Source records:
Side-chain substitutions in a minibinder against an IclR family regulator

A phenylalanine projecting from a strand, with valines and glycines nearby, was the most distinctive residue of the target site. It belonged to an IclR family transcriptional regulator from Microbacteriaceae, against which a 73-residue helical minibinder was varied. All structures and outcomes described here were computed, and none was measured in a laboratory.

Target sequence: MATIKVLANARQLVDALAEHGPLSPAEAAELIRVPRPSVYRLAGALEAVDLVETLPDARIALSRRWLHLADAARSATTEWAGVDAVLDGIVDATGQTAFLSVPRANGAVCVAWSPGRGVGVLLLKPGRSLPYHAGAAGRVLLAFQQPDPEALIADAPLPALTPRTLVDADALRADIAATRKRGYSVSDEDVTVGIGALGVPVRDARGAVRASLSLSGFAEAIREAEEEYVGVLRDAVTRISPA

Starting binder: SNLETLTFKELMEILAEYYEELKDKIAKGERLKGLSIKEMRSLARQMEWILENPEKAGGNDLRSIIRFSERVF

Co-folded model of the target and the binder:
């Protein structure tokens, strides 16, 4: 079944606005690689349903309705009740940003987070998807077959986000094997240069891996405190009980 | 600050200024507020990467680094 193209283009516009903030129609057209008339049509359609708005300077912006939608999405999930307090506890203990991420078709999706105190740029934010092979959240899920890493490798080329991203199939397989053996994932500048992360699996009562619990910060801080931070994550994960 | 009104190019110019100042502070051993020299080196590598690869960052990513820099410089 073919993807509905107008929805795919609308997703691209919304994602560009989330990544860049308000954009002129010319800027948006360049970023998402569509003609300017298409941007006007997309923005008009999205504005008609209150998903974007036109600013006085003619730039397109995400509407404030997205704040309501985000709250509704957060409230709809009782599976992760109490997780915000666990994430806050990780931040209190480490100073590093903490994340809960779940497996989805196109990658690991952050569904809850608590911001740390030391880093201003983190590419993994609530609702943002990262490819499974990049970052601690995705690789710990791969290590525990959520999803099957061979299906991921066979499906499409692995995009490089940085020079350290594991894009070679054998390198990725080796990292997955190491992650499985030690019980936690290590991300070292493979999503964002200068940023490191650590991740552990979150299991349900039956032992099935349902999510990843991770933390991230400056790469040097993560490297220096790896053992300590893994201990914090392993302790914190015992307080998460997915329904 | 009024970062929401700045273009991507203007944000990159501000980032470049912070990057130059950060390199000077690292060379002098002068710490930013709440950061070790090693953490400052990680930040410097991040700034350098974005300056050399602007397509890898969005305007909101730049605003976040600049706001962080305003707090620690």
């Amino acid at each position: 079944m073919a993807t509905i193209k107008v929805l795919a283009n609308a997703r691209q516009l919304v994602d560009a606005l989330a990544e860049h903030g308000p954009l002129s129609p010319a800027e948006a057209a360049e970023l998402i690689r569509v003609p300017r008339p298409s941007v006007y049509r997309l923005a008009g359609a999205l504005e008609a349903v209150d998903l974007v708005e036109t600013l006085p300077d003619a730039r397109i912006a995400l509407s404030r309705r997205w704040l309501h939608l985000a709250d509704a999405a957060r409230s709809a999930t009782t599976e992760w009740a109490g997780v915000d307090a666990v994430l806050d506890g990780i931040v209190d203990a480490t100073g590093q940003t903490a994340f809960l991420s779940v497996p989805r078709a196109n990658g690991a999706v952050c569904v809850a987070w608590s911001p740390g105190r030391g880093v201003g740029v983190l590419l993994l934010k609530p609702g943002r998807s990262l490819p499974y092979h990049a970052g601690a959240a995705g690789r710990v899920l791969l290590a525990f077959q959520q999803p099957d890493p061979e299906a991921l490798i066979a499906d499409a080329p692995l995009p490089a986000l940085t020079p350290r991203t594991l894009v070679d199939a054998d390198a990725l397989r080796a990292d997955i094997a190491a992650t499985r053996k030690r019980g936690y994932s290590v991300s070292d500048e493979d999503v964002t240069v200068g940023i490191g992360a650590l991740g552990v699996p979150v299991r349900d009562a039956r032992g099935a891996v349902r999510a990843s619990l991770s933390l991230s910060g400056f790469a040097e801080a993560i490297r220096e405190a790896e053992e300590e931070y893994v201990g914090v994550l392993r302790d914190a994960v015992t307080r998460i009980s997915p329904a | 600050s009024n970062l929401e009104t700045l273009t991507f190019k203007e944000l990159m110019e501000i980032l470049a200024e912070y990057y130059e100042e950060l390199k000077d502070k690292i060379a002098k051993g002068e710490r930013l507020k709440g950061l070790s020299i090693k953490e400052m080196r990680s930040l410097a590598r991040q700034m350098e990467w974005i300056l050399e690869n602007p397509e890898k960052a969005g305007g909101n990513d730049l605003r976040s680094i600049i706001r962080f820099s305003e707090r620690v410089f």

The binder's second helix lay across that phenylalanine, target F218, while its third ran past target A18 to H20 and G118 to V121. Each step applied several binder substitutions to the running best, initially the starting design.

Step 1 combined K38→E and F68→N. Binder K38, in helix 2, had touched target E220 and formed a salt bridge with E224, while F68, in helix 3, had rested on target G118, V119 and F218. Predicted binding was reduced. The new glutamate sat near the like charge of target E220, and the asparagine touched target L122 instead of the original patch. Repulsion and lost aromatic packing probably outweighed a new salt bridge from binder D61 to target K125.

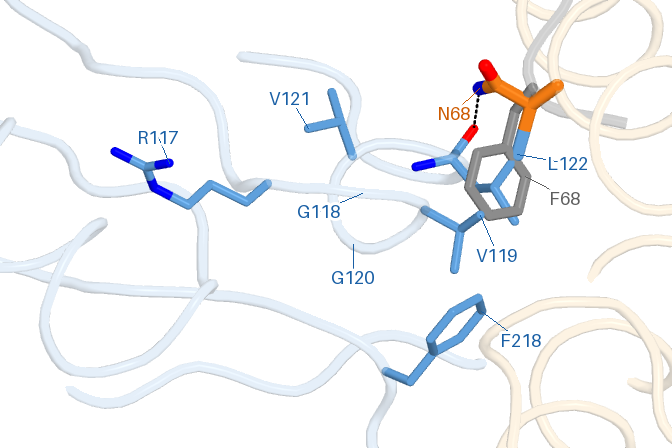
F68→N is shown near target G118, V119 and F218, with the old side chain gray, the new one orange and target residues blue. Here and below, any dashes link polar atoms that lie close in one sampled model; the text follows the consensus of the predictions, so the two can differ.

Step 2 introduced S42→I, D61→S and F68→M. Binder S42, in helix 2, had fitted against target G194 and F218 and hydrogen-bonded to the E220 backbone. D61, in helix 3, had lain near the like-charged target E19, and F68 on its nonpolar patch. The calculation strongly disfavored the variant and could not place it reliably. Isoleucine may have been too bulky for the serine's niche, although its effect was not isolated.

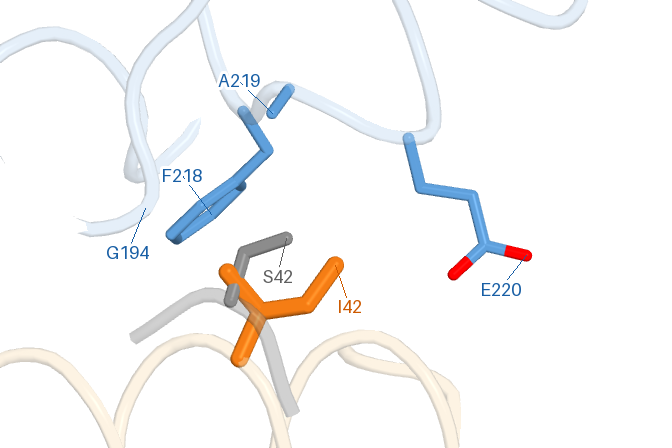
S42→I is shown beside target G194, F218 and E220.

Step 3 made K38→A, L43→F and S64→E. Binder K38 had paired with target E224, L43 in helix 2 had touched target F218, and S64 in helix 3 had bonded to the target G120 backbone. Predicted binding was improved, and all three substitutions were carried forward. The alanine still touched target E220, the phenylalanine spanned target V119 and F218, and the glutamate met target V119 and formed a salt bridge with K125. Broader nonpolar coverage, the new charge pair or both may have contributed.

- **What is required**: Whenever the word "IclR" shows up in a line of the entries, list that line.

- **Your solution**:
Side-chain substitutions in a minibinder against an IclR family regulator
A phenylalanine projecting from a strand, with valines and glycines nearby, was the most distinctive residue of the target site. It belonged to an IclR family transcriptional regulator from Microbacteriaceae, against which a 73-residue helical minibinder was varied. All structures and outcomes described here were computed, and none was measured in a laboratory.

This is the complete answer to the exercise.